TL;DR: Under BerqWP > Cache Management > Content Types, you’ll see a checklist of every public post type and taxonomy on your site, with a live count of published posts next to each one. Checking a type tells BerqWP to cache it. Most sites can leave everything checked, this setting is mainly useful for excluding a specific post type you don’t want cached at all.
What This Setting Actually Shows You
BerqWP builds this checklist dynamically from your site’s actual post types and taxonomies, it isn’t a fixed list. Every public post type you have, whether that’s the built-in Posts and Pages or a custom post type added by another plugin, shows up here with a live count of how many published posts exist in it. Public taxonomies, like categories and tags, or any custom taxonomy registered with its own archive pages, show up as their own checkboxes too.
A couple of types are deliberately left out of this list: file attachments, and an internal Elementor post type used for floating buttons, since caching either of those wouldn’t make sense.

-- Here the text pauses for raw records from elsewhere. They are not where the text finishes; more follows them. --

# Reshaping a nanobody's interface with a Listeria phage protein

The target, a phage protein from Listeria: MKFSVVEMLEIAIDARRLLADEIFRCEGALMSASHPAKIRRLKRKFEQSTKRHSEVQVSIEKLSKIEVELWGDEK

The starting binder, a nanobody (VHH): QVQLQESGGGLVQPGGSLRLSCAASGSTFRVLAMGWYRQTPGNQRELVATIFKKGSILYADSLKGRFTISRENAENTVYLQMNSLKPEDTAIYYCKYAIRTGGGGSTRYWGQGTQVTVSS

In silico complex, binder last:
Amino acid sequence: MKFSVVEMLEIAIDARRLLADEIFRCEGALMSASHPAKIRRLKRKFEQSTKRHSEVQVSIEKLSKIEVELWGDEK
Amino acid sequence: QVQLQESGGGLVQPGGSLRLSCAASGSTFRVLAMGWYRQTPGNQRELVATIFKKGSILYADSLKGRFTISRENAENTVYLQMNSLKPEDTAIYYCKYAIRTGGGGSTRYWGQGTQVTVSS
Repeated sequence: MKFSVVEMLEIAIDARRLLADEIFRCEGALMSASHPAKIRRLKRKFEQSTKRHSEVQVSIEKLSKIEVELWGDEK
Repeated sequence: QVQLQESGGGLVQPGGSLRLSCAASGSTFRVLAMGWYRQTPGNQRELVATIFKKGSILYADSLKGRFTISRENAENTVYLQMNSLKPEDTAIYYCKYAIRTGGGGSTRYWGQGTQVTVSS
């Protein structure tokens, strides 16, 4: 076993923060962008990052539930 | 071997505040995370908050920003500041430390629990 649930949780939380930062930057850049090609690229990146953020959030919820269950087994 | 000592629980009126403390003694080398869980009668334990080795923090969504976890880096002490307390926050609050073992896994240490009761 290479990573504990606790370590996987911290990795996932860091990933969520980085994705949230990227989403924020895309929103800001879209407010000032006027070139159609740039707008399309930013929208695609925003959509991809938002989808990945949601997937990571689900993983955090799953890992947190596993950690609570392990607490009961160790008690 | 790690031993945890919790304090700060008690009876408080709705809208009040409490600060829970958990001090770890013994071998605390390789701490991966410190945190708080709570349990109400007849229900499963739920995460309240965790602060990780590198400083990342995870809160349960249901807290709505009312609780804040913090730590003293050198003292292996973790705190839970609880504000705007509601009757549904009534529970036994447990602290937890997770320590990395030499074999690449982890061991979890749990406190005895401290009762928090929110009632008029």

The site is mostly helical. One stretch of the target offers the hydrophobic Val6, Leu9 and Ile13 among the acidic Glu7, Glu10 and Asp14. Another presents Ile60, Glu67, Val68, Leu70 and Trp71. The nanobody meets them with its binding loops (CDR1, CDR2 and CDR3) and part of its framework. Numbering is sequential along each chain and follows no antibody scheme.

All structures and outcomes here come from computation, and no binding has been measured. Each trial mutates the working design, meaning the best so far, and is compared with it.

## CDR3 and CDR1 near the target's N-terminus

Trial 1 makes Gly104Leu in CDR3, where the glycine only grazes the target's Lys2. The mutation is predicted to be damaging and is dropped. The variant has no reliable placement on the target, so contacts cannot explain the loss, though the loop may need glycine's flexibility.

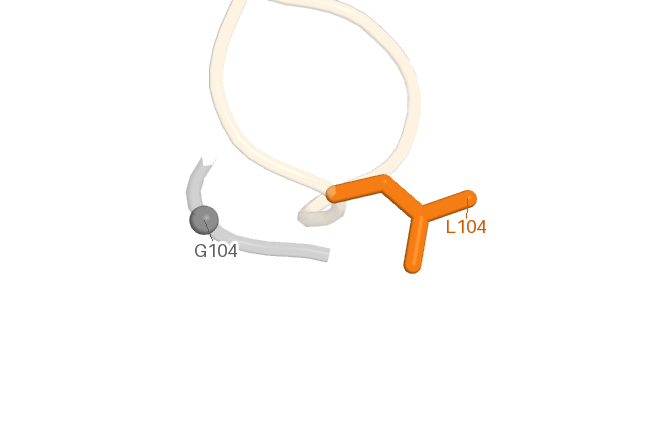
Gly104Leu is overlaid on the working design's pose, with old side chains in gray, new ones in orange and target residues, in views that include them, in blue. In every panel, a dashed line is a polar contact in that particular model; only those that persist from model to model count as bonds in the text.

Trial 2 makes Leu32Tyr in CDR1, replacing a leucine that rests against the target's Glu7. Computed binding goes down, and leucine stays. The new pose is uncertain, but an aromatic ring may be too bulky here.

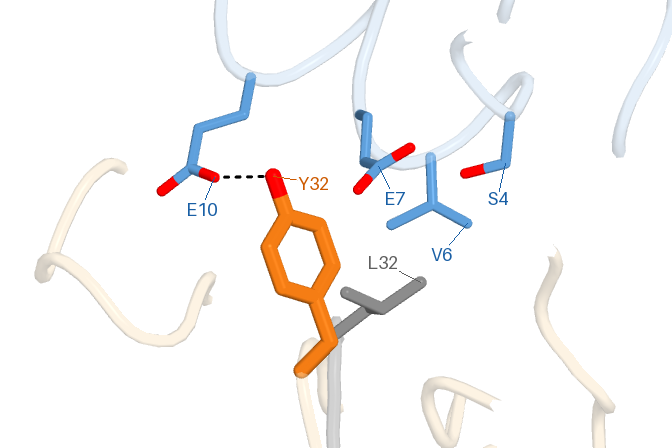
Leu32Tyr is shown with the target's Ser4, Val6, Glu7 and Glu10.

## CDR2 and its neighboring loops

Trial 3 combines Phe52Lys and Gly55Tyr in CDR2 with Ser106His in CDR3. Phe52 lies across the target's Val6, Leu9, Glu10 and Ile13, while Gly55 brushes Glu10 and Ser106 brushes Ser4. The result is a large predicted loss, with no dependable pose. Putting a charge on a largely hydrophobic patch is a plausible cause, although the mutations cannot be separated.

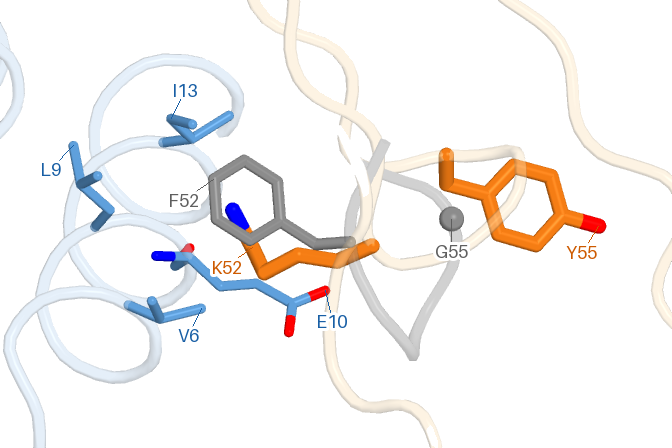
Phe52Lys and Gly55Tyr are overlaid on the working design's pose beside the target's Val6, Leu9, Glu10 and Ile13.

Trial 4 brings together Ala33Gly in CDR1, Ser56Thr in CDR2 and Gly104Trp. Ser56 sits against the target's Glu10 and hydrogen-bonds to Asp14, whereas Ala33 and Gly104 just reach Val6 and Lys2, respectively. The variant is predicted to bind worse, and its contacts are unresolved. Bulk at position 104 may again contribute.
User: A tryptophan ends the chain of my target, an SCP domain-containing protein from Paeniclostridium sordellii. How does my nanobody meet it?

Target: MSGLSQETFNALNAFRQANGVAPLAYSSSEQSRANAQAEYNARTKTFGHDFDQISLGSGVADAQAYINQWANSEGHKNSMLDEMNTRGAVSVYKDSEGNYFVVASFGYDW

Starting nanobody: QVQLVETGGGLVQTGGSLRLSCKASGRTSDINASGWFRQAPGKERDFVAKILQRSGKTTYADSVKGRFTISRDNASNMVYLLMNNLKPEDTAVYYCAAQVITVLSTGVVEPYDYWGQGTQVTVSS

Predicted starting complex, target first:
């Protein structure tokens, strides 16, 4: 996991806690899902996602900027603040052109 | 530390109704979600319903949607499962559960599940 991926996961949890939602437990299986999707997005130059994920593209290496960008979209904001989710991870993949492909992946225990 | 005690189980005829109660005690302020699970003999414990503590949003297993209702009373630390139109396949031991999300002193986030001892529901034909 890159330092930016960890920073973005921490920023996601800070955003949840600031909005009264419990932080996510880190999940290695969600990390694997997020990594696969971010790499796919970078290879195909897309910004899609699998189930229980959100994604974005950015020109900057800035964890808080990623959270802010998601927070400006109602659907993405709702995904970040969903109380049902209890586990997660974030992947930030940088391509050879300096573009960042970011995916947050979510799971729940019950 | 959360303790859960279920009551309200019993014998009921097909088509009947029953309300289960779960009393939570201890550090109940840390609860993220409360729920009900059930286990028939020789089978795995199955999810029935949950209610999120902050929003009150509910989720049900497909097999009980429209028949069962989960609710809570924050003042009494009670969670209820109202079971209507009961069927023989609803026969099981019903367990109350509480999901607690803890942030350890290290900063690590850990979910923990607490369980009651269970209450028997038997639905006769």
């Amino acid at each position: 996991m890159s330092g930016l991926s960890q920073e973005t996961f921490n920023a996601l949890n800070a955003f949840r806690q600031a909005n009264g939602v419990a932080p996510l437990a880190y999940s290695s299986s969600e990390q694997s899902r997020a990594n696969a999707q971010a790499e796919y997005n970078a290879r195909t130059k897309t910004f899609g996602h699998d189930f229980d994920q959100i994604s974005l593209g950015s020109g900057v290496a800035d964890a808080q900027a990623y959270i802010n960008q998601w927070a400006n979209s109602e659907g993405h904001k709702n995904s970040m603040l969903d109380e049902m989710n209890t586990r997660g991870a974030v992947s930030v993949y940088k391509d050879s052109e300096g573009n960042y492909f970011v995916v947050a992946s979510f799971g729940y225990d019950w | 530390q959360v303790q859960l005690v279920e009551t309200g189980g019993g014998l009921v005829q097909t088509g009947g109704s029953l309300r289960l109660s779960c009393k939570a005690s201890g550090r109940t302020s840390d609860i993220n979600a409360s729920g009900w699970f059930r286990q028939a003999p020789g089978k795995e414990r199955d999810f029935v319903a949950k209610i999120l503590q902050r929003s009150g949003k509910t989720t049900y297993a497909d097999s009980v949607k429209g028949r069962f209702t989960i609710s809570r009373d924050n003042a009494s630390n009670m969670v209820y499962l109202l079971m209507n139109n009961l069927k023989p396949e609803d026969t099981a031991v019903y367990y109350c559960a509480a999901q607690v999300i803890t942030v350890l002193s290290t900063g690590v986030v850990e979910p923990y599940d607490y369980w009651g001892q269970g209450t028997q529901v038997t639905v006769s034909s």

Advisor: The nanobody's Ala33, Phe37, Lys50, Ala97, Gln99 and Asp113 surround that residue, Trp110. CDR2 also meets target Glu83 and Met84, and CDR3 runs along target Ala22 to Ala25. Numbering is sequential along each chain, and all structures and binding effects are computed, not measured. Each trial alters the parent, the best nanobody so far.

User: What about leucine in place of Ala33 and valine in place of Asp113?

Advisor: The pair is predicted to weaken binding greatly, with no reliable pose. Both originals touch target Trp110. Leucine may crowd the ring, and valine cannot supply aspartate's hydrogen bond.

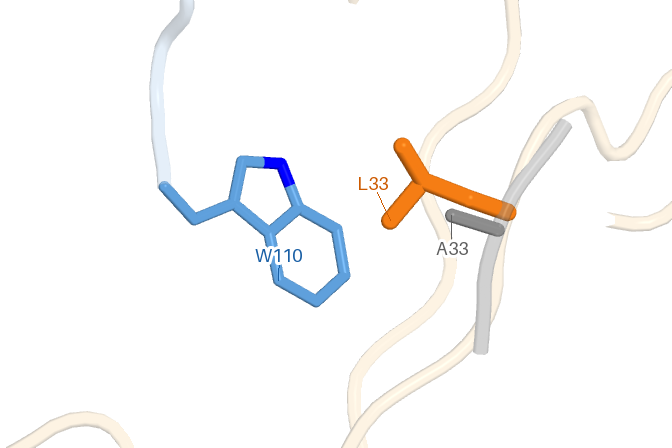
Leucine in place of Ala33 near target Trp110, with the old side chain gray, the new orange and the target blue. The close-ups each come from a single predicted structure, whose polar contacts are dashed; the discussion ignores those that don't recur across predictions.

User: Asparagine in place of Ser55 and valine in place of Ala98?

Why You’d Want to Change This
For most sites, leaving every post type and taxonomy checked is the right call, since the goal is usually for your whole site to benefit from caching. You’d uncheck something specific if you have a post type that genuinely shouldn’t be cached, for example, content that’s meant to always show live, real-time data rather than a stored version, or a custom post type used internally by another plugin that doesn’t need to be publicly cached at all.
How to Change It
- Go to BerqWP > Cache Management
- Find Content Types
- Check or uncheck the post types and taxonomies you want included
- Save your changes
A Quicker Alternative for One-Off Pages
If you only need to exclude a handful of specific pages rather than an entire post type, Page Exclusions (also under Cache Management) is the better tool, since it works on individual URLs rather than entire content types. Reach for Content Types when the exclusion applies to a whole category of content, and Page Exclusions when it’s just a few specific pages.